Exercise:
Locate, in the data below, the line that contains "Analyst: Seemingly neither, by" and the line that contains "Glutamine (orange) in"; reproduce exactly those two lines and every line between them, nothing more.

Data for the task:
BEGIN

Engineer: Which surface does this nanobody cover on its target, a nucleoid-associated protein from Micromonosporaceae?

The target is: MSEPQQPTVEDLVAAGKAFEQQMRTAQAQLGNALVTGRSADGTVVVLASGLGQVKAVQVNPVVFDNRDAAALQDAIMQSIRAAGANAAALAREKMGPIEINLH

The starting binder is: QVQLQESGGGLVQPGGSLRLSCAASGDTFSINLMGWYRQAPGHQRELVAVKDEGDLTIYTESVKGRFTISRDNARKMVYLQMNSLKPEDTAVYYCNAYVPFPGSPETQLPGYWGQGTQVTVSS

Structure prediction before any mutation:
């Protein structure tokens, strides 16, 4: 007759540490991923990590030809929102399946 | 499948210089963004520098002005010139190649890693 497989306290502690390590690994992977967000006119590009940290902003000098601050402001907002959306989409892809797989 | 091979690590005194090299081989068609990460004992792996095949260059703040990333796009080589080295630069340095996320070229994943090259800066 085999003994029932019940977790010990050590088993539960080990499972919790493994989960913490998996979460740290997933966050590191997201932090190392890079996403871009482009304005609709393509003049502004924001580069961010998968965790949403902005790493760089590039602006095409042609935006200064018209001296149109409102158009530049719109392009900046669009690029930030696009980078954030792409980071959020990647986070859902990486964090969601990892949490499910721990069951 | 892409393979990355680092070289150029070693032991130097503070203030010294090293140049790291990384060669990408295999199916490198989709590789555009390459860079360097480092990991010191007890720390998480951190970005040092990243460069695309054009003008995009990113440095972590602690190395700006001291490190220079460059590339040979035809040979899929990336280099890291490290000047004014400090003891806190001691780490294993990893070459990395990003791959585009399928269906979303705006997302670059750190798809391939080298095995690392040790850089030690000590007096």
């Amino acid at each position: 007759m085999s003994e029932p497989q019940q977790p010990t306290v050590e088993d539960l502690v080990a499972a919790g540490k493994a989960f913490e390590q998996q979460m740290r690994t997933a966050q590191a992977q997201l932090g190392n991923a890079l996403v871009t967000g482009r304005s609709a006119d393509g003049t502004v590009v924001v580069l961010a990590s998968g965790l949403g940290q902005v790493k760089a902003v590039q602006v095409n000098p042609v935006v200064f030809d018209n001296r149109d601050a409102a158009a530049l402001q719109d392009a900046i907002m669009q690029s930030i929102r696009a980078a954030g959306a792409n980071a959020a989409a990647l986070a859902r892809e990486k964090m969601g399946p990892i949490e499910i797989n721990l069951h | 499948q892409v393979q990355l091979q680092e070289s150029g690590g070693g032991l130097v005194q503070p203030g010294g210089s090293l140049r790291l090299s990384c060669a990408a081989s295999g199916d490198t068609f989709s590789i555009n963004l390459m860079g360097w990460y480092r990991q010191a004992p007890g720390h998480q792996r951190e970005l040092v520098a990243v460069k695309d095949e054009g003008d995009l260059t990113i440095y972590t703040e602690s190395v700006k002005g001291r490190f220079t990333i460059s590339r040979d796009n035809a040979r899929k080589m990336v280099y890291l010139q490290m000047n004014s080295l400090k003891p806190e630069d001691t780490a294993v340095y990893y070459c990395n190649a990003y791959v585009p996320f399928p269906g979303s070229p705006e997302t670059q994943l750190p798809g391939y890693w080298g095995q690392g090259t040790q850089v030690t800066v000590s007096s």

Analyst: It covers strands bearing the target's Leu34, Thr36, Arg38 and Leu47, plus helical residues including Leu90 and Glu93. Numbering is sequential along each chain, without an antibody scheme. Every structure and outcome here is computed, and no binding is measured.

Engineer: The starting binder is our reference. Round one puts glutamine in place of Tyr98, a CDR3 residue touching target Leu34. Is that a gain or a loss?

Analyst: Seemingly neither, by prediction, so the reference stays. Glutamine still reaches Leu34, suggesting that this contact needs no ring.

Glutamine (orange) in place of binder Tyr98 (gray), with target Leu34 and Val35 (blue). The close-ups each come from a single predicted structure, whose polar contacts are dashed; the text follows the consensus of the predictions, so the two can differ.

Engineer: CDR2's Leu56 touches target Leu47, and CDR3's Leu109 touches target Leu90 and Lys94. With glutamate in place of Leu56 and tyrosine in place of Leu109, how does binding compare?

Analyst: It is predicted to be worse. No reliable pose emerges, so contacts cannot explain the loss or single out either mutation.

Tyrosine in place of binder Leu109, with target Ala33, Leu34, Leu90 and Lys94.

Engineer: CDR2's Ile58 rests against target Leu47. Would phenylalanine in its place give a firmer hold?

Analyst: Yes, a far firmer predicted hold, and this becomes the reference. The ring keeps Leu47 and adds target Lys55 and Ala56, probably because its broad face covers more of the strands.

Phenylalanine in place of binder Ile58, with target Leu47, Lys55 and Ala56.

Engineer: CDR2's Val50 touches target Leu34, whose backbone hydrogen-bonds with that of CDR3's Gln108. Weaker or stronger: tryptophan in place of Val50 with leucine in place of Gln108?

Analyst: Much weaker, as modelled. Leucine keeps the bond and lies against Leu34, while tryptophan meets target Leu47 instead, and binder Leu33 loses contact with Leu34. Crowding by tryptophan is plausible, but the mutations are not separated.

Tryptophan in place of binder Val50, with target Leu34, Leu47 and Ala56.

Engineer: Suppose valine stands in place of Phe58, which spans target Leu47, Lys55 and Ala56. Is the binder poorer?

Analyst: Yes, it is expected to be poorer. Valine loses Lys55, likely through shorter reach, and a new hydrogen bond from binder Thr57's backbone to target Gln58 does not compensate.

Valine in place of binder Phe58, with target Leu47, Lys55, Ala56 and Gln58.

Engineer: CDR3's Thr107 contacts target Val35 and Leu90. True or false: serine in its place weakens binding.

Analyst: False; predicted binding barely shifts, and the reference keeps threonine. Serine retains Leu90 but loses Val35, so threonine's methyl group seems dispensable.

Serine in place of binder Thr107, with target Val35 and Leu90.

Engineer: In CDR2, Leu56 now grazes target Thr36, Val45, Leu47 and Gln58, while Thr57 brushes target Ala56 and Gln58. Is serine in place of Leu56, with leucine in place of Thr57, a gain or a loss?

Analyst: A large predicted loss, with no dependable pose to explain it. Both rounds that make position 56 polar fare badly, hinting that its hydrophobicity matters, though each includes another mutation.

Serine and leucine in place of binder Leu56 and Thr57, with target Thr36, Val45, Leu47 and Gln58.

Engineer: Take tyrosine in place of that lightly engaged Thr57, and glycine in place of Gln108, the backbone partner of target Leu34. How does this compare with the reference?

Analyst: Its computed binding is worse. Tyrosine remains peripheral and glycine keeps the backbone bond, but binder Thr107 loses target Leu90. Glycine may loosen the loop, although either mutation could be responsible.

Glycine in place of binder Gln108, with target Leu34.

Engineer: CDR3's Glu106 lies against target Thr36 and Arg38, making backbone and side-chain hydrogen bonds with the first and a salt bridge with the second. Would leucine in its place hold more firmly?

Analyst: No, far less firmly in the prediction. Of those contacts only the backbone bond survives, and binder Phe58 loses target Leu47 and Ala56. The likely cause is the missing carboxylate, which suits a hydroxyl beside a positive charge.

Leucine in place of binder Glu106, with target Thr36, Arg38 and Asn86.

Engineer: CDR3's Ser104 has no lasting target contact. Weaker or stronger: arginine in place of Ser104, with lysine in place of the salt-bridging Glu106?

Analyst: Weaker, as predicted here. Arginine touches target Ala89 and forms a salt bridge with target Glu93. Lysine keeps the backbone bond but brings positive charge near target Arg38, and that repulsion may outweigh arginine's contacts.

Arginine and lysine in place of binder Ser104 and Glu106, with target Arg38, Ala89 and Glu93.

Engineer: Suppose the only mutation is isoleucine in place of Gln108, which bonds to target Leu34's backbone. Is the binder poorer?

END

Output:
Analyst: Seemingly neither, by prediction, so the reference stays. Glutamine still reaches Leu34, suggesting that this contact needs no ring.

Glutamine (orange) in place of binder Tyr98 (gray), with target Leu34 and Val35 (blue). The close-ups each come from a single predicted structure, whose polar contacts are dashed; the text follows the consensus of the predictions, so the two can differ.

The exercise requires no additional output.